**Work required:** Each line that has the string "nonpolar" must be copied from the records below.

[Records supplied — start]

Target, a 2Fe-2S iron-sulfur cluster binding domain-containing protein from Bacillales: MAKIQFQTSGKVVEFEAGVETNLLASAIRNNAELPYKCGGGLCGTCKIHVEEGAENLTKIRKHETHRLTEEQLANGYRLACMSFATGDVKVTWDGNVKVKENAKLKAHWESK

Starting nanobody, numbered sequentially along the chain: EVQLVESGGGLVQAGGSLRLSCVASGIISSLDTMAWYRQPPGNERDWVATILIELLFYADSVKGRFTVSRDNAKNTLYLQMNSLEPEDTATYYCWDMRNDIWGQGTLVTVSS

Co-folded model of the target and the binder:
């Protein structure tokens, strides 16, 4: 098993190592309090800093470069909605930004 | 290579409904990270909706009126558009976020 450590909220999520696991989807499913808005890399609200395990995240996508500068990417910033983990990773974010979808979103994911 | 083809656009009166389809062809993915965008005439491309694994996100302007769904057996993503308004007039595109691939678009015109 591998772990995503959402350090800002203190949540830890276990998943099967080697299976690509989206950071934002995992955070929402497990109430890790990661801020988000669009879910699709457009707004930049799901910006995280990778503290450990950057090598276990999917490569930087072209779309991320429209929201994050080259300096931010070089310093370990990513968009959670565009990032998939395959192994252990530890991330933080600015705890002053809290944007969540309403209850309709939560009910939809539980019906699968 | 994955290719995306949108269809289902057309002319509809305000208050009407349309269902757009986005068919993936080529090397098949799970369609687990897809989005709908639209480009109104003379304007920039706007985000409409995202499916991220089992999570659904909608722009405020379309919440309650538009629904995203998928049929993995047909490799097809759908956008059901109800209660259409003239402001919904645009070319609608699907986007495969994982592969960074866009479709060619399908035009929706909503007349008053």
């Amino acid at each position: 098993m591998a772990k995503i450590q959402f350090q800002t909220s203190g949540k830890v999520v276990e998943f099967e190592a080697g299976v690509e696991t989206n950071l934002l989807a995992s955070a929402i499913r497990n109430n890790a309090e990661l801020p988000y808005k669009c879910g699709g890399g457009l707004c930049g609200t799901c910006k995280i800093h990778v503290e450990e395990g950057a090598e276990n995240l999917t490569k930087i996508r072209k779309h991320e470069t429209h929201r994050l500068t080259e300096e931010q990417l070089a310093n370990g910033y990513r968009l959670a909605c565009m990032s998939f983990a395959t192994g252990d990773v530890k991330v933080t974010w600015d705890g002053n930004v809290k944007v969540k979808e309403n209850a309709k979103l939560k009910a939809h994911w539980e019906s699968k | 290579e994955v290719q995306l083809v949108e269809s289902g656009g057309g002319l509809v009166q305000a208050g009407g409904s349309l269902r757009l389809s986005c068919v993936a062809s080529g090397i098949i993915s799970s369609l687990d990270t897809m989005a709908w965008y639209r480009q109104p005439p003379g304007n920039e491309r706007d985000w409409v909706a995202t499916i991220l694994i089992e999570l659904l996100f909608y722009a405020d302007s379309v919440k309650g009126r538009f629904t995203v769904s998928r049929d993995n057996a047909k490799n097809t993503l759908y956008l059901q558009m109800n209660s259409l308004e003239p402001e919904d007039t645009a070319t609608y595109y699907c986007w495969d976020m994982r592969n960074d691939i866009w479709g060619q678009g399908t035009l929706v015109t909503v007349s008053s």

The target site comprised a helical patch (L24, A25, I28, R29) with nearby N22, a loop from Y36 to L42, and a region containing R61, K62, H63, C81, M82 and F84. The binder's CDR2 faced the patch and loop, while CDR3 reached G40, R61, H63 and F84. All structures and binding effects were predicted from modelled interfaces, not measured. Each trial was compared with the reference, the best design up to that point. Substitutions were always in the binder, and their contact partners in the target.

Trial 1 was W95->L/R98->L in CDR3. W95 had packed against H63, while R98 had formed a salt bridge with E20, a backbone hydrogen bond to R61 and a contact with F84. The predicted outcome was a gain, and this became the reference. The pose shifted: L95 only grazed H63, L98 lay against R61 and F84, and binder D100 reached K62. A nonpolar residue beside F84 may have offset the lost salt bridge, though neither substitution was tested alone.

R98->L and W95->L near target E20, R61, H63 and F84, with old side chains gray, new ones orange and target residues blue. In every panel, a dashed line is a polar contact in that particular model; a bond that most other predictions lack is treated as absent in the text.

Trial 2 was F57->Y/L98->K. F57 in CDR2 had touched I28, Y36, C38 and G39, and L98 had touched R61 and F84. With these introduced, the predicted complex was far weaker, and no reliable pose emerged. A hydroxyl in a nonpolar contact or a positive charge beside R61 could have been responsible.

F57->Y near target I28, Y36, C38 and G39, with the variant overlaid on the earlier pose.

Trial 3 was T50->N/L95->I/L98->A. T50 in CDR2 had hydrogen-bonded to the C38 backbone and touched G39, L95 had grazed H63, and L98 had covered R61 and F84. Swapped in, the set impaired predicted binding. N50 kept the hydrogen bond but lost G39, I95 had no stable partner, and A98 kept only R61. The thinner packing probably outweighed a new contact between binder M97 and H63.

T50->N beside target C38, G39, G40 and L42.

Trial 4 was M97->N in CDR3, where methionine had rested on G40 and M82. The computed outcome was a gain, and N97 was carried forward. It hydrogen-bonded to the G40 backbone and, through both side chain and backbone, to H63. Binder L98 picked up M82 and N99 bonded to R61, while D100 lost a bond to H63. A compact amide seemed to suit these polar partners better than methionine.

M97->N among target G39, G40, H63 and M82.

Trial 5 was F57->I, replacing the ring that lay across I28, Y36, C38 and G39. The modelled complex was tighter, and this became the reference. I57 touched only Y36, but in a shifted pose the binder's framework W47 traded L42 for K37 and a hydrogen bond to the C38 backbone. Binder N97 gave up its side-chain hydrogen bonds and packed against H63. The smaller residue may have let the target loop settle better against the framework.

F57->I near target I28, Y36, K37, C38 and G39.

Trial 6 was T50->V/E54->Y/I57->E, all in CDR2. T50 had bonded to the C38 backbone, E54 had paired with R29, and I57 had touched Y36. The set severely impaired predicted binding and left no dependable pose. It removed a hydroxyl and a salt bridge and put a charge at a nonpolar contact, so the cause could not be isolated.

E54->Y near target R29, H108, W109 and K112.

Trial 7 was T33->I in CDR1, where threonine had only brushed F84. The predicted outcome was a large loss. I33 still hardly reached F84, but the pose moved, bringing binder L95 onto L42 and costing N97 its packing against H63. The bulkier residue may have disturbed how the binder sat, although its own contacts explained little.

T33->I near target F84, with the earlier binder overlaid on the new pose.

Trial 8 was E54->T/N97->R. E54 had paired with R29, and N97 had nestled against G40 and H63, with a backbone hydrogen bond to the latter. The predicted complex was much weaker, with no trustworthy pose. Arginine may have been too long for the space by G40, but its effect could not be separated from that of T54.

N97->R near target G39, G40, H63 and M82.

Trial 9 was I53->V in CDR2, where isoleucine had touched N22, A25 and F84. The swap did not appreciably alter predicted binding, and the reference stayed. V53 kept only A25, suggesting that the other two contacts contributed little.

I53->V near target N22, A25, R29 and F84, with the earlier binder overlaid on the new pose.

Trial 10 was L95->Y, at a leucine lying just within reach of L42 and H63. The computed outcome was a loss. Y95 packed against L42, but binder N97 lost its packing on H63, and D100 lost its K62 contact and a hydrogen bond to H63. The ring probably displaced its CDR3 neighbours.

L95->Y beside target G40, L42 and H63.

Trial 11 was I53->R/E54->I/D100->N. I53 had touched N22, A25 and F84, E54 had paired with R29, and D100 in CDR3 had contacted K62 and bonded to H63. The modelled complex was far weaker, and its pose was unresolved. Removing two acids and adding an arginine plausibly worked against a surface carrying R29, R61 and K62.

[Records supplied — finish]

**Answer:**
Trial 1 was W95->L/R98->L in CDR3. W95 had packed against H63, while R98 had formed a salt bridge with E20, a backbone hydrogen bond to R61 and a contact with F84. The predicted outcome was a gain, and this became the reference. The pose shifted: L95 only grazed H63, L98 lay against R61 and F84, and binder D100 reached K62. A nonpolar residue beside F84 may have offset the lost salt bridge, though neither substitution was tested alone.
Trial 2 was F57->Y/L98->K. F57 in CDR2 had touched I28, Y36, C38 and G39, and L98 had touched R61 and F84. With these introduced, the predicted complex was far weaker, and no reliable pose emerged. A hydroxyl in a nonpolar contact or a positive charge beside R61 could have been responsible.
Trial 6 was T50->V/E54->Y/I57->E, all in CDR2. T50 had bonded to the C38 backbone, E54 had paired with R29, and I57 had touched Y36. The set severely impaired predicted binding and left no dependable pose. It removed a hydroxyl and a salt bridge and put a charge at a nonpolar contact, so the cause could not be isolated.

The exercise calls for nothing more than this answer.